● **WORK TO COMPLETE**:
Return all of the entries word for word, but omit the pictures they contain.
=-=-=
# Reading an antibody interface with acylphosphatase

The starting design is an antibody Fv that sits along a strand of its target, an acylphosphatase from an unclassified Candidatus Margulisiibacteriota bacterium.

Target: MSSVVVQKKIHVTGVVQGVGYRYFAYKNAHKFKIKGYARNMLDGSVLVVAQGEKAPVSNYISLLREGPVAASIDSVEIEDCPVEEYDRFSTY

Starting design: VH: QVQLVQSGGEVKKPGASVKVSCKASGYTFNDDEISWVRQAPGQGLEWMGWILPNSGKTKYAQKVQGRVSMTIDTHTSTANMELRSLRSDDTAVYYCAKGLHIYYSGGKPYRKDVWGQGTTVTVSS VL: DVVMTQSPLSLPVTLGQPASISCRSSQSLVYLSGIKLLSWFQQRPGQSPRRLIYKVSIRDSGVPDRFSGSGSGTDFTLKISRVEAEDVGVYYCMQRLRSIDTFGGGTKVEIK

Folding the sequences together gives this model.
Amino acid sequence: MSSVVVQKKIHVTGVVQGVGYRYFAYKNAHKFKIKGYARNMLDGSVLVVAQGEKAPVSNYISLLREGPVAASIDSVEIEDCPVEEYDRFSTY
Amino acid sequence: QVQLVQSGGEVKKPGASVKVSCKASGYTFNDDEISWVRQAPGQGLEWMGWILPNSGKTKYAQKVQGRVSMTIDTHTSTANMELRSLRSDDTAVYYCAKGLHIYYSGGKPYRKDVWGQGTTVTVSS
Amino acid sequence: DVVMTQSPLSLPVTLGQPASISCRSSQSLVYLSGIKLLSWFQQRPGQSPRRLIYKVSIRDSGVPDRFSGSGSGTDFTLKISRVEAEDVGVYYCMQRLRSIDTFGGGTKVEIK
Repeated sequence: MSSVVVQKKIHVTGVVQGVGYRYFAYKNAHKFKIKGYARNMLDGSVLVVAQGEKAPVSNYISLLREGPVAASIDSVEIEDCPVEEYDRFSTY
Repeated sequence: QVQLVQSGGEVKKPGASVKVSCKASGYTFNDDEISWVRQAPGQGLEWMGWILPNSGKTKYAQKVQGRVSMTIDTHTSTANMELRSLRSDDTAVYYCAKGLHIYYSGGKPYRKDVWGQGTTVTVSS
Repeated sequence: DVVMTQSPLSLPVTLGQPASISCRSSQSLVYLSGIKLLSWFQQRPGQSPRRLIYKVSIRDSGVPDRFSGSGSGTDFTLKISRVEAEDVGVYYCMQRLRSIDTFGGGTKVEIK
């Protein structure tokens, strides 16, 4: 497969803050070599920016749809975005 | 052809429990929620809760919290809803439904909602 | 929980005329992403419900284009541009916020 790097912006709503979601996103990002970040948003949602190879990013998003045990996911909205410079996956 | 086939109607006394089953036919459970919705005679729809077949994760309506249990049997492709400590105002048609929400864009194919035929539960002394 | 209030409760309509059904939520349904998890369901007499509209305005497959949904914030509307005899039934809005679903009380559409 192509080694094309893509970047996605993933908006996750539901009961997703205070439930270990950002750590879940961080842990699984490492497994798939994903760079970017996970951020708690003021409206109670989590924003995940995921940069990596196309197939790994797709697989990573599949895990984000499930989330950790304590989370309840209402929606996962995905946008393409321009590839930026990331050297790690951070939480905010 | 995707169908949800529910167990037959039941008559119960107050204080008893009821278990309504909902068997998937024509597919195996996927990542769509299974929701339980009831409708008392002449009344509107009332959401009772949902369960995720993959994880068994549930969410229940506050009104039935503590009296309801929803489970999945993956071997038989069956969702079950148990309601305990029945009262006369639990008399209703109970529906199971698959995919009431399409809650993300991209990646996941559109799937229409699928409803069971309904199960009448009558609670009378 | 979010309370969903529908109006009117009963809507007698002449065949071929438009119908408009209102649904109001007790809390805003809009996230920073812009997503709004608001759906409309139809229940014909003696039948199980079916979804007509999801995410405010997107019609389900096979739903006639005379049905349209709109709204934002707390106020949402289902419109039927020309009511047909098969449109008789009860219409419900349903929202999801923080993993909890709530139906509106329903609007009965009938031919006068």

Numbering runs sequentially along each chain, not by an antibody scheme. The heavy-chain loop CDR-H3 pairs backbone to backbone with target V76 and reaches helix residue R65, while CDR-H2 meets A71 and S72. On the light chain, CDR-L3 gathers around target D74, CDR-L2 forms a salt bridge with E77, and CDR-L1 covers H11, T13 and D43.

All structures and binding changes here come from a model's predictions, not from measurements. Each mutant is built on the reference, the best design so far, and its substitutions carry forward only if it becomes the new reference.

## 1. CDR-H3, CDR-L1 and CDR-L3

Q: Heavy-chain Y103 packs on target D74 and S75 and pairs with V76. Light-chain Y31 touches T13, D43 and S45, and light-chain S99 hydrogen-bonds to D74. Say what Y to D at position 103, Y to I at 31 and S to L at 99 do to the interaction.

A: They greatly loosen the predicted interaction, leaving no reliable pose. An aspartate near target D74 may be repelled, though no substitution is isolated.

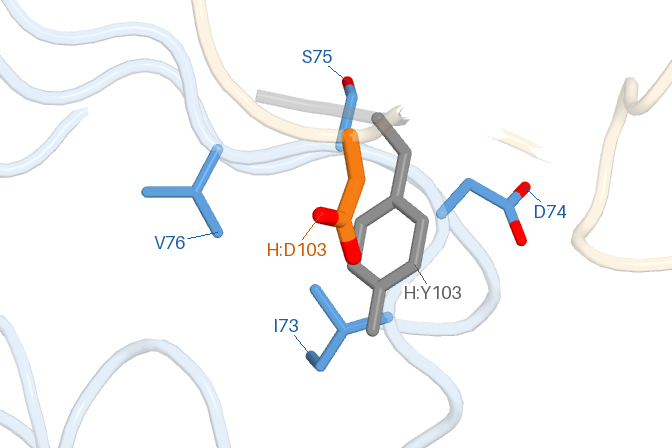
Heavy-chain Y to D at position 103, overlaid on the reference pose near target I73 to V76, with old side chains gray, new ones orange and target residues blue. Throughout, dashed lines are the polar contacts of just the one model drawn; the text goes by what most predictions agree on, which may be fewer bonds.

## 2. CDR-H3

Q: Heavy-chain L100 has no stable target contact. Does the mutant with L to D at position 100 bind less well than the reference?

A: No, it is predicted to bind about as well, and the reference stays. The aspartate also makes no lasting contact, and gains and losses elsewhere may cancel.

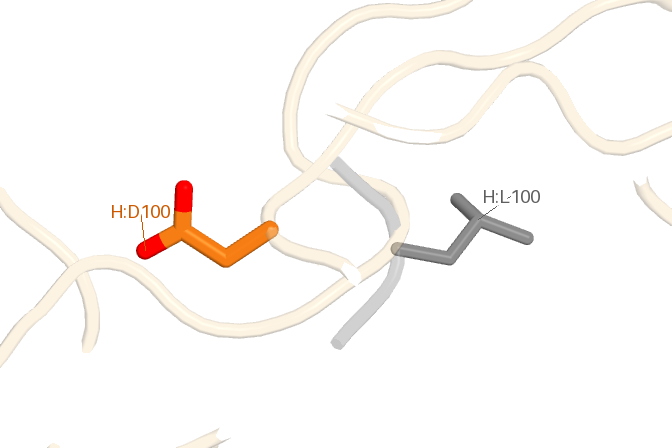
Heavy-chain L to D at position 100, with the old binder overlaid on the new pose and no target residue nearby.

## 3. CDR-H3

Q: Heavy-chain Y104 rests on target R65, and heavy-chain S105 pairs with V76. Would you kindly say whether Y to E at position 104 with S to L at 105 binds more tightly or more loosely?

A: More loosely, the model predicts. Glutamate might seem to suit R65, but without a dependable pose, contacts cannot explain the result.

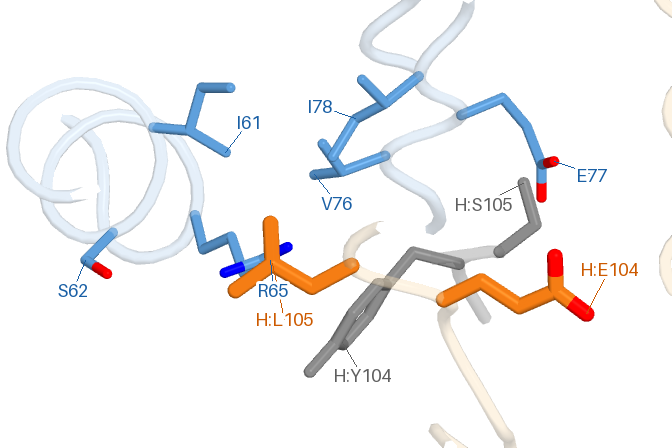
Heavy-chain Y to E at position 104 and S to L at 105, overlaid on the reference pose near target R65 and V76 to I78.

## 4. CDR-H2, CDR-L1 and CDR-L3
=-=-=
● **RESPONSE FOR THIS EXERCISE**:
# Reading an antibody interface with acylphosphatase

The starting design is an antibody Fv that sits along a strand of its target, an acylphosphatase from an unclassified Candidatus Margulisiibacteriota bacterium.

Target: MSSVVVQKKIHVTGVVQGVGYRYFAYKNAHKFKIKGYARNMLDGSVLVVAQGEKAPVSNYISLLREGPVAASIDSVEIEDCPVEEYDRFSTY

Starting design: VH: QVQLVQSGGEVKKPGASVKVSCKASGYTFNDDEISWVRQAPGQGLEWMGWILPNSGKTKYAQKVQGRVSMTIDTHTSTANMELRSLRSDDTAVYYCAKGLHIYYSGGKPYRKDVWGQGTTVTVSS VL: DVVMTQSPLSLPVTLGQPASISCRSSQSLVYLSGIKLLSWFQQRPGQSPRRLIYKVSIRDSGVPDRFSGSGSGTDFTLKISRVEAEDVGVYYCMQRLRSIDTFGGGTKVEIK

Folding the sequences together gives this model.
Amino acid sequence: MSSVVVQKKIHVTGVVQGVGYRYFAYKNAHKFKIKGYARNMLDGSVLVVAQGEKAPVSNYISLLREGPVAASIDSVEIEDCPVEEYDRFSTY
Amino acid sequence: QVQLVQSGGEVKKPGASVKVSCKASGYTFNDDEISWVRQAPGQGLEWMGWILPNSGKTKYAQKVQGRVSMTIDTHTSTANMELRSLRSDDTAVYYCAKGLHIYYSGGKPYRKDVWGQGTTVTVSS
Amino acid sequence: DVVMTQSPLSLPVTLGQPASISCRSSQSLVYLSGIKLLSWFQQRPGQSPRRLIYKVSIRDSGVPDRFSGSGSGTDFTLKISRVEAEDVGVYYCMQRLRSIDTFGGGTKVEIK
Repeated sequence: MSSVVVQKKIHVTGVVQGVGYRYFAYKNAHKFKIKGYARNMLDGSVLVVAQGEKAPVSNYISLLREGPVAASIDSVEIEDCPVEEYDRFSTY
Repeated sequence: QVQLVQSGGEVKKPGASVKVSCKASGYTFNDDEISWVRQAPGQGLEWMGWILPNSGKTKYAQKVQGRVSMTIDTHTSTANMELRSLRSDDTAVYYCAKGLHIYYSGGKPYRKDVWGQGTTVTVSS
Repeated sequence: DVVMTQSPLSLPVTLGQPASISCRSSQSLVYLSGIKLLSWFQQRPGQSPRRLIYKVSIRDSGVPDRFSGSGSGTDFTLKISRVEAEDVGVYYCMQRLRSIDTFGGGTKVEIK
């Protein structure tokens, strides 16, 4: 497969803050070599920016749809975005 | 052809429990929620809760919290809803439904909602 | 929980005329992403419900284009541009916020 790097912006709503979601996103990002970040948003949602190879990013998003045990996911909205410079996956 | 086939109607006394089953036919459970919705005679729809077949994760309506249990049997492709400590105002048609929400864009194919035929539960002394 | 209030409760309509059904939520349904998890369901007499509209305005497959949904914030509307005899039934809005679903009380559409 192509080694094309893509970047996605993933908006996750539901009961997703205070439930270990950002750590879940961080842990699984490492497994798939994903760079970017996970951020708690003021409206109670989590924003995940995921940069990596196309197939790994797709697989990573599949895990984000499930989330950790304590989370309840209402929606996962995905946008393409321009590839930026990331050297790690951070939480905010 | 995707169908949800529910167990037959039941008559119960107050204080008893009821278990309504909902068997998937024509597919195996996927990542769509299974929701339980009831409708008392002449009344509107009332959401009772949902369960995720993959994880068994549930969410229940506050009104039935503590009296309801929803489970999945993956071997038989069956969702079950148990309601305990029945009262006369639990008399209703109970529906199971698959995919009431399409809650993300991209990646996941559109799937229409699928409803069971309904199960009448009558609670009378 | 979010309370969903529908109006009117009963809507007698002449065949071929438009119908408009209102649904109001007790809390805003809009996230920073812009997503709004608001759906409309139809229940014909003696039948199980079916979804007509999801995410405010997107019609389900096979739903006639005379049905349209709109709204934002707390106020949402289902419109039927020309009511047909098969449109008789009860219409419900349903929202999801923080993993909890709530139906509106329903609007009965009938031919006068």

Numbering runs sequentially along each chain, not by an antibody scheme. The heavy-chain loop CDR-H3 pairs backbone to backbone with target V76 and reaches helix residue R65, while CDR-H2 meets A71 and S72. On the light chain, CDR-L3 gathers around target D74, CDR-L2 forms a salt bridge with E77, and CDR-L1 covers H11, T13 and D43.

All structures and binding changes here come from a model's predictions, not from measurements. Each mutant is built on the reference, the best design so far, and its substitutions carry forward only if it becomes the new reference.

## 1. CDR-H3, CDR-L1 and CDR-L3

Q: Heavy-chain Y103 packs on target D74 and S75 and pairs with V76. Light-chain Y31 touches T13, D43 and S45, and light-chain S99 hydrogen-bonds to D74. Say what Y to D at position 103, Y to I at 31 and S to L at 99 do to the interaction.

A: They greatly loosen the predicted interaction, leaving no reliable pose. An aspartate near target D74 may be repelled, though no substitution is isolated.

Heavy-chain Y to D at position 103, overlaid on the reference pose near target I73 to V76, with old side chains gray, new ones orange and target residues blue. Throughout, dashed lines are the polar contacts of just the one model drawn; the text goes by what most predictions agree on, which may be fewer bonds.

## 2. CDR-H3

Q: Heavy-chain L100 has no stable target contact. Does the mutant with L to D at position 100 bind less well than the reference?

A: No, it is predicted to bind about as well, and the reference stays. The aspartate also makes no lasting contact, and gains and losses elsewhere may cancel.

Heavy-chain L to D at position 100, with the old binder overlaid on the new pose and no target residue nearby.

## 3. CDR-H3

Q: Heavy-chain Y104 rests on target R65, and heavy-chain S105 pairs with V76. Would you kindly say whether Y to E at position 104 with S to L at 105 binds more tightly or more loosely?

A: More loosely, the model predicts. Glutamate might seem to suit R65, but without a dependable pose, contacts cannot explain the result.

Heavy-chain Y to E at position 104 and S to L at 105, overlaid on the reference pose near target R65 and V76 to I78.

## 4. CDR-H2, CDR-L1 and CDR-L3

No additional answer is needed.